__Task brief__. Set down the lines below exactly as they stand, please. Go from the first through the one containing "This is the".

__Provided material__.
= Beginning of Section =
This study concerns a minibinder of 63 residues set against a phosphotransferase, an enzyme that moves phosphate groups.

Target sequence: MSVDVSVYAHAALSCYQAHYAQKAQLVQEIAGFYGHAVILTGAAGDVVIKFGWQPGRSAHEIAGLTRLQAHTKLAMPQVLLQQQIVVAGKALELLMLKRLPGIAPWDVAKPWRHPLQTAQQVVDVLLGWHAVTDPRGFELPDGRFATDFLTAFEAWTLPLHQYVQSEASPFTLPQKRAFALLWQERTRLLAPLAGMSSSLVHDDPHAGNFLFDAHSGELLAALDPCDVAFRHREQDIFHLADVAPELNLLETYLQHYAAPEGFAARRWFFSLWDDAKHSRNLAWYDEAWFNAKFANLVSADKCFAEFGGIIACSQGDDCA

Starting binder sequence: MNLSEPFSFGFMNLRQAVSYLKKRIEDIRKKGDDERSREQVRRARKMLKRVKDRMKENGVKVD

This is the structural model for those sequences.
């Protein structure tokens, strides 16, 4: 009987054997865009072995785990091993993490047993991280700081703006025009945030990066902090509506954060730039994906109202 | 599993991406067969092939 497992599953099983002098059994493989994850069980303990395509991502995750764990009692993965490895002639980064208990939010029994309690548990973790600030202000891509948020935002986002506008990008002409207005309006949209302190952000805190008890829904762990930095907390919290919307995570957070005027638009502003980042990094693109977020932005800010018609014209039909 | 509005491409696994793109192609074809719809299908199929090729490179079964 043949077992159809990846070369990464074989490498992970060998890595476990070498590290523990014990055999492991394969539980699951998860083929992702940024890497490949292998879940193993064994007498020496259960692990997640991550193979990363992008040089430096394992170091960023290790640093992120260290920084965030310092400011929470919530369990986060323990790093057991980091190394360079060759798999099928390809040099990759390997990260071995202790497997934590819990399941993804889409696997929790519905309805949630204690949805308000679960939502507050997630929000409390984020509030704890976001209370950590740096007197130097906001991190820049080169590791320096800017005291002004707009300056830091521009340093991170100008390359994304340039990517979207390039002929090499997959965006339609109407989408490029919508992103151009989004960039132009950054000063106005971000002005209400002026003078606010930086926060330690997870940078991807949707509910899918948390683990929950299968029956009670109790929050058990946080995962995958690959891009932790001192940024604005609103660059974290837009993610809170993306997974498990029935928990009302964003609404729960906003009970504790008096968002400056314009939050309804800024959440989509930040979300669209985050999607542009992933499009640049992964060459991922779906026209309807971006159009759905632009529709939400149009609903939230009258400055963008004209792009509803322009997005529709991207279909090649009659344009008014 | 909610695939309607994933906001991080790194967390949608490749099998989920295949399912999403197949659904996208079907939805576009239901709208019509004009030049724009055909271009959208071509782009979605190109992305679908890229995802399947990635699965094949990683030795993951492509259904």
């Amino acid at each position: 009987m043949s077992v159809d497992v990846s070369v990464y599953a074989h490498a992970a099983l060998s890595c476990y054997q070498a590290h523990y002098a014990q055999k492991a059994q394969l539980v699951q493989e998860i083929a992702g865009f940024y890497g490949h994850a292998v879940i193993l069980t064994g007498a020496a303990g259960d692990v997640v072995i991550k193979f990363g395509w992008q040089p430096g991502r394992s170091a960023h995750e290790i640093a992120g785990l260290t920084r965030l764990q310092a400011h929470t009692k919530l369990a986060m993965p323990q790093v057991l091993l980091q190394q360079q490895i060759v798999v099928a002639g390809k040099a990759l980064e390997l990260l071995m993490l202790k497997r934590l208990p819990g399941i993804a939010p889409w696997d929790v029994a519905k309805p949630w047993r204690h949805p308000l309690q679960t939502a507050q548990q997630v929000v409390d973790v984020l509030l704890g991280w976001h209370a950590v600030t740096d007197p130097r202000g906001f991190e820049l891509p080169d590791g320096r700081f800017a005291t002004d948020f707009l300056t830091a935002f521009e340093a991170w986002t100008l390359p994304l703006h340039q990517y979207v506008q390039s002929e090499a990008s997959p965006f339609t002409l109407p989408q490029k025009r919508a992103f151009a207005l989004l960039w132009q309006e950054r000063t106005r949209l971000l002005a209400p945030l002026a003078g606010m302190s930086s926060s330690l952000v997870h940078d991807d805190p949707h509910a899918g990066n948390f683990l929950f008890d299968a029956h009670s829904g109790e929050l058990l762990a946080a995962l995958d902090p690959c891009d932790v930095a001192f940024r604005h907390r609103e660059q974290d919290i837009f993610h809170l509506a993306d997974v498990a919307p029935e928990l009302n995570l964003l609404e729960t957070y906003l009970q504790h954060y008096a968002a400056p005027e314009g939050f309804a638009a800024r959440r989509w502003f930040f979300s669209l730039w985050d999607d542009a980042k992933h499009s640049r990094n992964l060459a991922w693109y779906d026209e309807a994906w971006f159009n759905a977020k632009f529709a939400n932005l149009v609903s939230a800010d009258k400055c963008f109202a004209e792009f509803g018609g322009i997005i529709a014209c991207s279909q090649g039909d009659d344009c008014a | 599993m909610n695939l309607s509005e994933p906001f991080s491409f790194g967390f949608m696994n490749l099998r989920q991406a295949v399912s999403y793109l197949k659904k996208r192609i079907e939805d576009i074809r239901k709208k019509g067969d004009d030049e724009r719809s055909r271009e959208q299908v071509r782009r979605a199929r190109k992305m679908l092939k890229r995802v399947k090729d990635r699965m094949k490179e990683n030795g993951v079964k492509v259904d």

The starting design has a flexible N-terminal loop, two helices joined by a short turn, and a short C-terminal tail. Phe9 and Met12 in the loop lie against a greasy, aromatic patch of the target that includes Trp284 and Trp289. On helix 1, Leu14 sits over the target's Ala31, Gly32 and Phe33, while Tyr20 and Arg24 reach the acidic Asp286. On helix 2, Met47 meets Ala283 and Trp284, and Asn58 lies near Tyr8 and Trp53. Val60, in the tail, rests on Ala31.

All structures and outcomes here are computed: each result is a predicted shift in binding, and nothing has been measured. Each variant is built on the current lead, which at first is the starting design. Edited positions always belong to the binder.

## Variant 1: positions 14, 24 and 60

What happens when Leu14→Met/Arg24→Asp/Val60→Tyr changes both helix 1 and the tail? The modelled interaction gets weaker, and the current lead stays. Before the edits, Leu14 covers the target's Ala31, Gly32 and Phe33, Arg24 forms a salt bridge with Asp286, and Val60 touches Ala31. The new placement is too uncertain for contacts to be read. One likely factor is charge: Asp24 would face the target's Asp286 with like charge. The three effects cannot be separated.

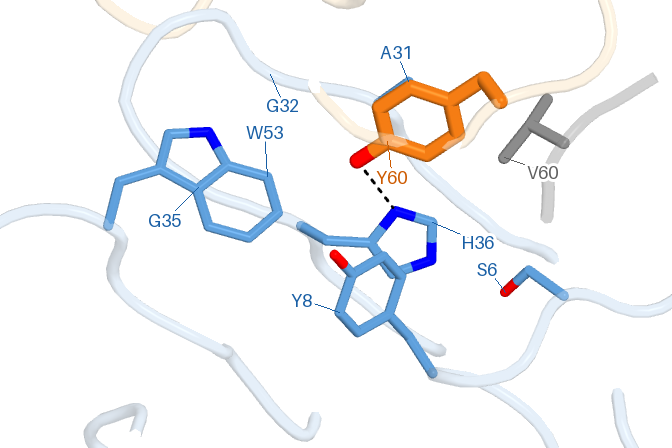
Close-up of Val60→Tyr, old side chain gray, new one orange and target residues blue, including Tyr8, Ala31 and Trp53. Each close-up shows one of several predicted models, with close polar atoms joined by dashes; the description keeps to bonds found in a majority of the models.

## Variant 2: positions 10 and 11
= End of Section =
__Reply__.
This study concerns a minibinder of 63 residues set against a phosphotransferase, an enzyme that moves phosphate groups.

Target sequence: MSVDVSVYAHAALSCYQAHYAQKAQLVQEIAGFYGHAVILTGAAGDVVIKFGWQPGRSAHEIAGLTRLQAHTKLAMPQVLLQQQIVVAGKALELLMLKRLPGIAPWDVAKPWRHPLQTAQQVVDVLLGWHAVTDPRGFELPDGRFATDFLTAFEAWTLPLHQYVQSEASPFTLPQKRAFALLWQERTRLLAPLAGMSSSLVHDDPHAGNFLFDAHSGELLAALDPCDVAFRHREQDIFHLADVAPELNLLETYLQHYAAPEGFAARRWFFSLWDDAKHSRNLAWYDEAWFNAKFANLVSADKCFAEFGGIIACSQGDDCA

Starting binder sequence: MNLSEPFSFGFMNLRQAVSYLKKRIEDIRKKGDDERSREQVRRARKMLKRVKDRMKENGVKVD

This is the structural model for those sequences.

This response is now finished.